Stored entries:
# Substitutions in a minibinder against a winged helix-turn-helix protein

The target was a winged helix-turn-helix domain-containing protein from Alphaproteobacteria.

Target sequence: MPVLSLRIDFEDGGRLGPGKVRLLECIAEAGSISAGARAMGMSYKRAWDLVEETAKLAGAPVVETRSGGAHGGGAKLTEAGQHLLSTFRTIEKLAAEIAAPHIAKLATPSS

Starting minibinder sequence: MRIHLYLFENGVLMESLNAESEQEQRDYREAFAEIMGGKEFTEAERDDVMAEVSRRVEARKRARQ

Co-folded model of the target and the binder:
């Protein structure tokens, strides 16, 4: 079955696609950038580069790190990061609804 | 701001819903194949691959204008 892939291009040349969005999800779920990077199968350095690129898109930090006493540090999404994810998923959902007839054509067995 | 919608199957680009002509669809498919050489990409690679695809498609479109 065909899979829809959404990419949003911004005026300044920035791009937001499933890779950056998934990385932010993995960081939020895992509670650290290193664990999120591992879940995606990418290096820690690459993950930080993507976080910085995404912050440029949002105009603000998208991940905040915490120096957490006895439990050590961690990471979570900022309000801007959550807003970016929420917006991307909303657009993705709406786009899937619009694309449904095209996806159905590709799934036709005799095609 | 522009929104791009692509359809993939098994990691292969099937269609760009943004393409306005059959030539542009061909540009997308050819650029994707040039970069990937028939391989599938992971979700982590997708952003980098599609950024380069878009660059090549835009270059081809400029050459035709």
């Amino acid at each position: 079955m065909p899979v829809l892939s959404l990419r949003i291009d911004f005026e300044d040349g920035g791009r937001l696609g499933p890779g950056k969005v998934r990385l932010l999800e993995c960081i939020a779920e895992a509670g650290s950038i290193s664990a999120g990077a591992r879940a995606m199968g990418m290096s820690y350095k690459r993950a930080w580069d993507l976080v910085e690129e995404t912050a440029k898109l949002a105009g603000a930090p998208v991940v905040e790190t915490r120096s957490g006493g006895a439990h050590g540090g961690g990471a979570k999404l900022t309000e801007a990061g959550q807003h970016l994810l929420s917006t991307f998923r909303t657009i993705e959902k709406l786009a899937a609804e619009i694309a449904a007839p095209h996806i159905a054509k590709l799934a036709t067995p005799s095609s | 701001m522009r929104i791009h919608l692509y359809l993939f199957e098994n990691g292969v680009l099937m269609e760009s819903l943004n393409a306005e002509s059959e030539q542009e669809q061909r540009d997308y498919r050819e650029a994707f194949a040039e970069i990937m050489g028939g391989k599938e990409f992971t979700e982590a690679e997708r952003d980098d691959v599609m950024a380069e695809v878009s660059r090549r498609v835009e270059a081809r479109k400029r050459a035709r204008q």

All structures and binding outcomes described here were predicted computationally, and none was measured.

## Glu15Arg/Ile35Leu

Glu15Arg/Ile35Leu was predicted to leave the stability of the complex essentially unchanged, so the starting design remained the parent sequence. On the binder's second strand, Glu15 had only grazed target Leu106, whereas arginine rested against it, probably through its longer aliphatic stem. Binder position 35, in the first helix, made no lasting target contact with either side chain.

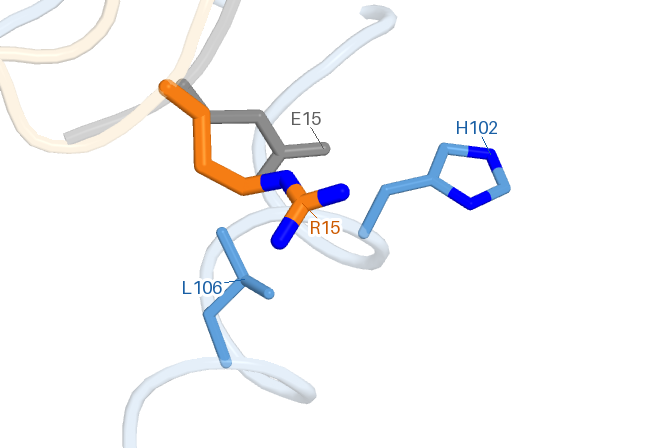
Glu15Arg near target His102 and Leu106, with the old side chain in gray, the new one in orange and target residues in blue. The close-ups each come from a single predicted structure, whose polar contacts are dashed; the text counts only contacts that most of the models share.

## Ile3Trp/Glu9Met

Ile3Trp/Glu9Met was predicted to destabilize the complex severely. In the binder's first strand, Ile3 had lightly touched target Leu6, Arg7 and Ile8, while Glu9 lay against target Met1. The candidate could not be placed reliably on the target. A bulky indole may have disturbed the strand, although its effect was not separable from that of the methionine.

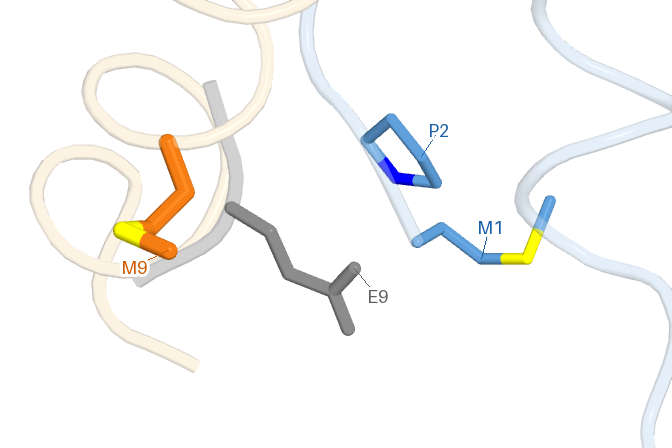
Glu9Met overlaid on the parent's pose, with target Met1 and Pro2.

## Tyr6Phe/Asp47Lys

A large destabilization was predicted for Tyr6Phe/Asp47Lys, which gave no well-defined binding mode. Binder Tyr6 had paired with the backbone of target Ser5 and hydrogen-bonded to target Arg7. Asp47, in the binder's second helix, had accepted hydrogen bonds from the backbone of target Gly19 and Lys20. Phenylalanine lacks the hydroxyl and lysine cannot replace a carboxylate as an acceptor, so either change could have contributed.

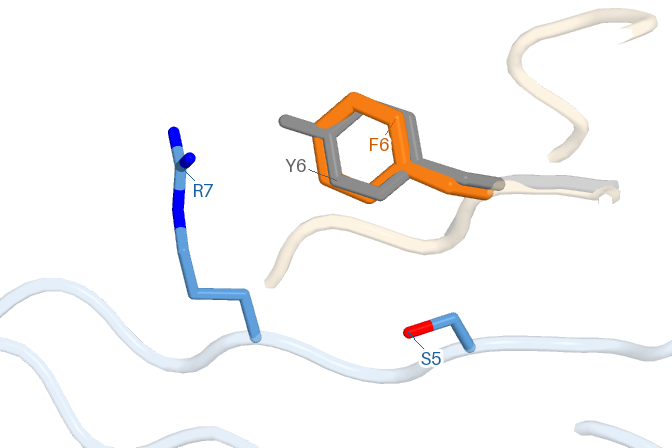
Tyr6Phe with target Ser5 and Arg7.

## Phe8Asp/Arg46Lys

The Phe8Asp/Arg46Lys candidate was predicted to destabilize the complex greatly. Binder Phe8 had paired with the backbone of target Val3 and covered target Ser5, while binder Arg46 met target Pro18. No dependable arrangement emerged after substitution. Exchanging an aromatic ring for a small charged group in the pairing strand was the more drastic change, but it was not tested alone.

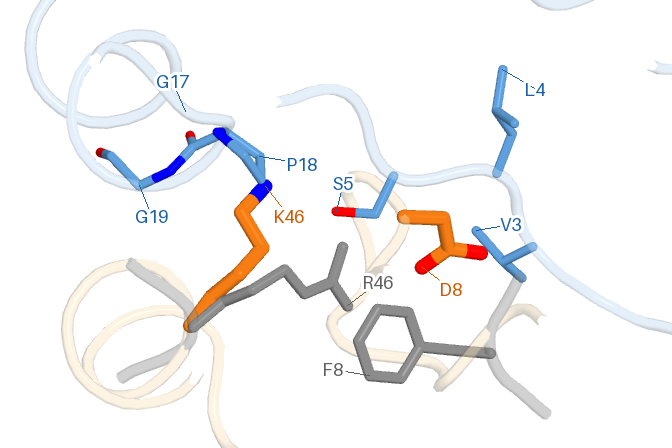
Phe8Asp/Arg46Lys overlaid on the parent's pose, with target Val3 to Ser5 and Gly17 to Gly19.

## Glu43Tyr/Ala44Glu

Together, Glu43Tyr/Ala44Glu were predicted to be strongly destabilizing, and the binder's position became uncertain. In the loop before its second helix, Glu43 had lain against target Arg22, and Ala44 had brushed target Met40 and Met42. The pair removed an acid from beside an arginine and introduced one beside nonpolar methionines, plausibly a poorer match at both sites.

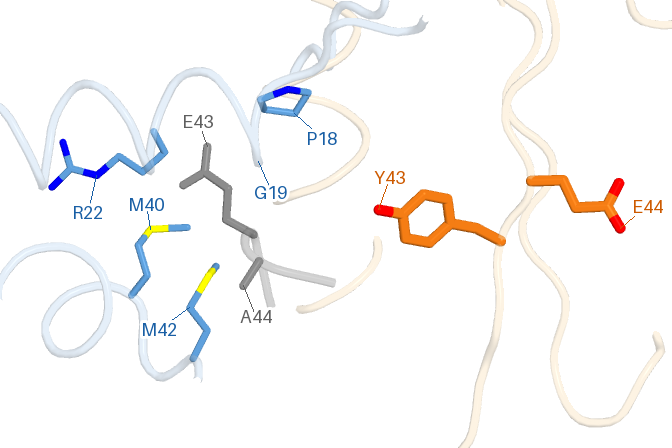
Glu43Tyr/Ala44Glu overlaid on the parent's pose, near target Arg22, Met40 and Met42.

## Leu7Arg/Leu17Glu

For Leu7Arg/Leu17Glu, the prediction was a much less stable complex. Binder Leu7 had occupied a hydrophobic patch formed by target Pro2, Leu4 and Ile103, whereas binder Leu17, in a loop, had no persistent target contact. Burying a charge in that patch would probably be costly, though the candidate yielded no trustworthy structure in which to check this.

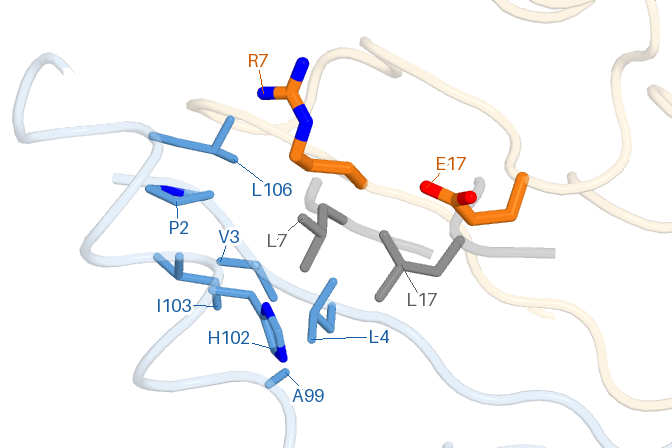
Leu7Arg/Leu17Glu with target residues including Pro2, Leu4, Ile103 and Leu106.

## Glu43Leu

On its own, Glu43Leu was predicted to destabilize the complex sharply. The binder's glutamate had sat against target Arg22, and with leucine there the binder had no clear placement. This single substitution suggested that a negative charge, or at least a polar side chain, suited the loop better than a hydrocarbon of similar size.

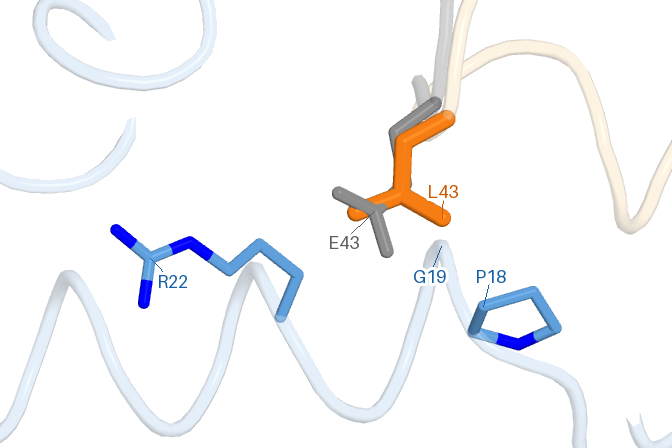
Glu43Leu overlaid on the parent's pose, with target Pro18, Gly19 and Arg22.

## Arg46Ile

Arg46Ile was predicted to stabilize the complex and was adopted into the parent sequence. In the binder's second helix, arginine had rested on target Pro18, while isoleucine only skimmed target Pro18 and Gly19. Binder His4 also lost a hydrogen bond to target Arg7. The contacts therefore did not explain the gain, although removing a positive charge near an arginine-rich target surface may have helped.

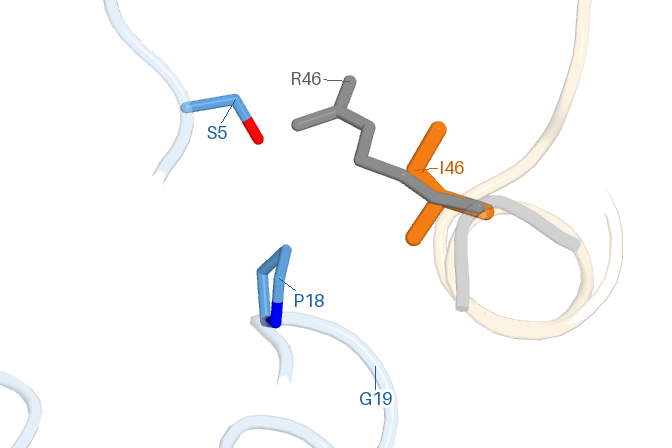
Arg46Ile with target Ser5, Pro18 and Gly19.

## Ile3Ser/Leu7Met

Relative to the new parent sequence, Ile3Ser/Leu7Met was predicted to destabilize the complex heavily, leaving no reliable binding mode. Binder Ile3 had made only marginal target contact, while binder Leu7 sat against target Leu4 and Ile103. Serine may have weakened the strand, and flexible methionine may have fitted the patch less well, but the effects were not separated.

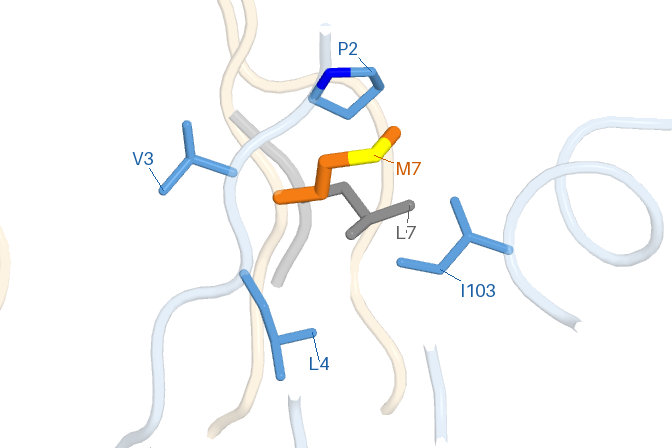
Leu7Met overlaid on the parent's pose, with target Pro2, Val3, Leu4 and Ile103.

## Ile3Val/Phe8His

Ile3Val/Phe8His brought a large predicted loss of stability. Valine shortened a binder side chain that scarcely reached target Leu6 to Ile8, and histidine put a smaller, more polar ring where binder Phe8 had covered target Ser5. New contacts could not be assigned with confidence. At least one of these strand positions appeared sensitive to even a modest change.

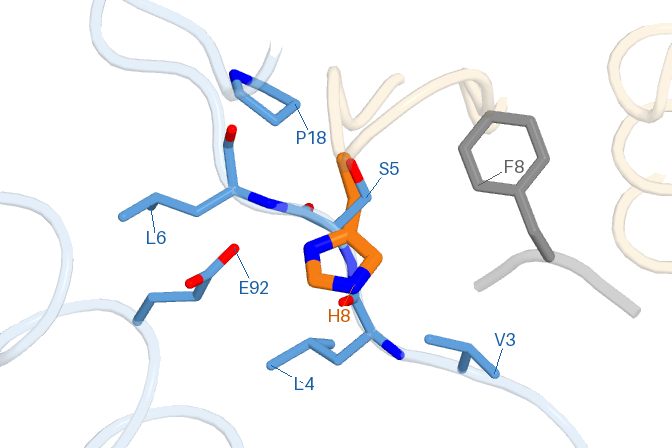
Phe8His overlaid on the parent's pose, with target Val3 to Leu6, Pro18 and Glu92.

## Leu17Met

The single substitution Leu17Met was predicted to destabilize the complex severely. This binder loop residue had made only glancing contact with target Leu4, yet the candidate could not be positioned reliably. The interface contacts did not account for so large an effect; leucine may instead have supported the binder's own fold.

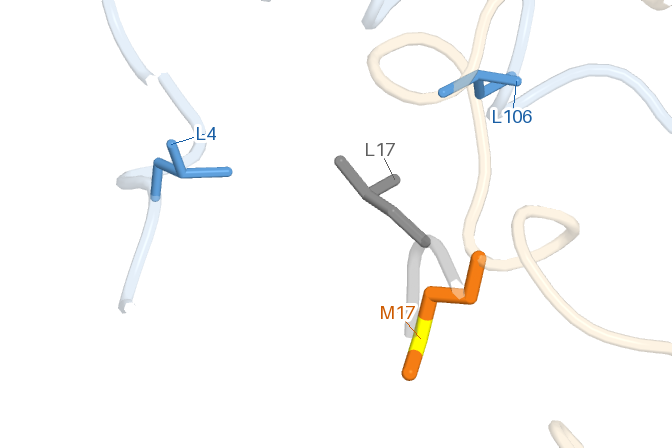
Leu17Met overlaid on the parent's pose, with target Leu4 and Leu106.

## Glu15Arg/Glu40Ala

§ TASK DETAILS:
Transcribe all of the lines above exactly as given. The pictures stay out.

§ WRITTEN ANSWER:
# Substitutions in a minibinder against a winged helix-turn-helix protein

The target was a winged helix-turn-helix domain-containing protein from Alphaproteobacteria.

Target sequence: MPVLSLRIDFEDGGRLGPGKVRLLECIAEAGSISAGARAMGMSYKRAWDLVEETAKLAGAPVVETRSGGAHGGGAKLTEAGQHLLSTFRTIEKLAAEIAAPHIAKLATPSS

Starting minibinder sequence: MRIHLYLFENGVLMESLNAESEQEQRDYREAFAEIMGGKEFTEAERDDVMAEVSRRVEARKRARQ

Co-folded model of the target and the binder:
């Protein structure tokens, strides 16, 4: 079955696609950038580069790190990061609804 | 701001819903194949691959204008 892939291009040349969005999800779920990077199968350095690129898109930090006493540090999404994810998923959902007839054509067995 | 919608199957680009002509669809498919050489990409690679695809498609479109 065909899979829809959404990419949003911004005026300044920035791009937001499933890779950056998934990385932010993995960081939020895992509670650290290193664990999120591992879940995606990418290096820690690459993950930080993507976080910085995404912050440029949002105009603000998208991940905040915490120096957490006895439990050590961690990471979570900022309000801007959550807003970016929420917006991307909303657009993705709406786009899937619009694309449904095209996806159905590709799934036709005799095609 | 522009929104791009692509359809993939098994990691292969099937269609760009943004393409306005059959030539542009061909540009997308050819650029994707040039970069990937028939391989599938992971979700982590997708952003980098599609950024380069878009660059090549835009270059081809400029050459035709």
């Amino acid at each position: 079955m065909p899979v829809l892939s959404l990419r949003i291009d911004f005026e300044d040349g920035g791009r937001l696609g499933p890779g950056k969005v998934r990385l932010l999800e993995c960081i939020a779920e895992a509670g650290s950038i290193s664990a999120g990077a591992r879940a995606m199968g990418m290096s820690y350095k690459r993950a930080w580069d993507l976080v910085e690129e995404t912050a440029k898109l949002a105009g603000a930090p998208v991940v905040e790190t915490r120096s957490g006493g006895a439990h050590g540090g961690g990471a979570k999404l900022t309000e801007a990061g959550q807003h970016l994810l929420s917006t991307f998923r909303t657009i993705e959902k709406l786009a899937a609804e619009i694309a449904a007839p095209h996806i159905a054509k590709l799934a036709t067995p005799s095609s | 701001m522009r929104i791009h919608l692509y359809l993939f199957e098994n990691g292969v680009l099937m269609e760009s819903l943004n393409a306005e002509s059959e030539q542009e669809q061909r540009d997308y498919r050819e650029a994707f194949a040039e970069i990937m050489g028939g391989k599938e990409f992971t979700e982590a690679e997708r952003d980098d691959v599609m950024a380069e695809v878009s660059r090549r498609v835009e270059a081809r479109k400029r050459a035709r204008q």

All structures and binding outcomes described here were predicted computationally, and none was measured.

## Glu15Arg/Ile35Leu

Glu15Arg/Ile35Leu was predicted to leave the stability of the complex essentially unchanged, so the starting design remained the parent sequence. On the binder's second strand, Glu15 had only grazed target Leu106, whereas arginine rested against it, probably through its longer aliphatic stem. Binder position 35, in the first helix, made no lasting target contact with either side chain.

Glu15Arg near target His102 and Leu106, with the old side chain in gray, the new one in orange and target residues in blue. The close-ups each come from a single predicted structure, whose polar contacts are dashed; the text counts only contacts that most of the models share.

## Ile3Trp/Glu9Met

Ile3Trp/Glu9Met was predicted to destabilize the complex severely. In the binder's first strand, Ile3 had lightly touched target Leu6, Arg7 and Ile8, while Glu9 lay against target Met1. The candidate could not be placed reliably on the target. A bulky indole may have disturbed the strand, although its effect was not separable from that of the methionine.

Glu9Met overlaid on the parent's pose, with target Met1 and Pro2.

## Tyr6Phe/Asp47Lys

A large destabilization was predicted for Tyr6Phe/Asp47Lys, which gave no well-defined binding mode. Binder Tyr6 had paired with the backbone of target Ser5 and hydrogen-bonded to target Arg7. Asp47, in the binder's second helix, had accepted hydrogen bonds from the backbone of target Gly19 and Lys20. Phenylalanine lacks the hydroxyl and lysine cannot replace a carboxylate as an acceptor, so either change could have contributed.

Tyr6Phe with target Ser5 and Arg7.

## Phe8Asp/Arg46Lys

The Phe8Asp/Arg46Lys candidate was predicted to destabilize the complex greatly. Binder Phe8 had paired with the backbone of target Val3 and covered target Ser5, while binder Arg46 met target Pro18. No dependable arrangement emerged after substitution. Exchanging an aromatic ring for a small charged group in the pairing strand was the more drastic change, but it was not tested alone.

Phe8Asp/Arg46Lys overlaid on the parent's pose, with target Val3 to Ser5 and Gly17 to Gly19.

## Glu43Tyr/Ala44Glu

Together, Glu43Tyr/Ala44Glu were predicted to be strongly destabilizing, and the binder's position became uncertain. In the loop before its second helix, Glu43 had lain against target Arg22, and Ala44 had brushed target Met40 and Met42. The pair removed an acid from beside an arginine and introduced one beside nonpolar methionines, plausibly a poorer match at both sites.

Glu43Tyr/Ala44Glu overlaid on the parent's pose, near target Arg22, Met40 and Met42.

## Leu7Arg/Leu17Glu

For Leu7Arg/Leu17Glu, the prediction was a much less stable complex. Binder Leu7 had occupied a hydrophobic patch formed by target Pro2, Leu4 and Ile103, whereas binder Leu17, in a loop, had no persistent target contact. Burying a charge in that patch would probably be costly, though the candidate yielded no trustworthy structure in which to check this.

Leu7Arg/Leu17Glu with target residues including Pro2, Leu4, Ile103 and Leu106.

## Glu43Leu

On its own, Glu43Leu was predicted to destabilize the complex sharply. The binder's glutamate had sat against target Arg22, and with leucine there the binder had no clear placement. This single substitution suggested that a negative charge, or at least a polar side chain, suited the loop better than a hydrocarbon of similar size.

Glu43Leu overlaid on the parent's pose, with target Pro18, Gly19 and Arg22.

## Arg46Ile

Arg46Ile was predicted to stabilize the complex and was adopted into the parent sequence. In the binder's second helix, arginine had rested on target Pro18, while isoleucine only skimmed target Pro18 and Gly19. Binder His4 also lost a hydrogen bond to target Arg7. The contacts therefore did not explain the gain, although removing a positive charge near an arginine-rich target surface may have helped.

Arg46Ile with target Ser5, Pro18 and Gly19.

## Ile3Ser/Leu7Met

Relative to the new parent sequence, Ile3Ser/Leu7Met was predicted to destabilize the complex heavily, leaving no reliable binding mode. Binder Ile3 had made only marginal target contact, while binder Leu7 sat against target Leu4 and Ile103. Serine may have weakened the strand, and flexible methionine may have fitted the patch less well, but the effects were not separated.

Leu7Met overlaid on the parent's pose, with target Pro2, Val3, Leu4 and Ile103.

## Ile3Val/Phe8His

Ile3Val/Phe8His brought a large predicted loss of stability. Valine shortened a binder side chain that scarcely reached target Leu6 to Ile8, and histidine put a smaller, more polar ring where binder Phe8 had covered target Ser5. New contacts could not be assigned with confidence. At least one of these strand positions appeared sensitive to even a modest change.

Phe8His overlaid on the parent's pose, with target Val3 to Leu6, Pro18 and Glu92.

## Leu17Met

The single substitution Leu17Met was predicted to destabilize the complex severely. This binder loop residue had made only glancing contact with target Leu4, yet the candidate could not be positioned reliably. The interface contacts did not account for so large an effect; leucine may instead have supported the binder's own fold.

Leu17Met overlaid on the parent's pose, with target Leu4 and Leu106.

## Glu15Arg/Glu40Ala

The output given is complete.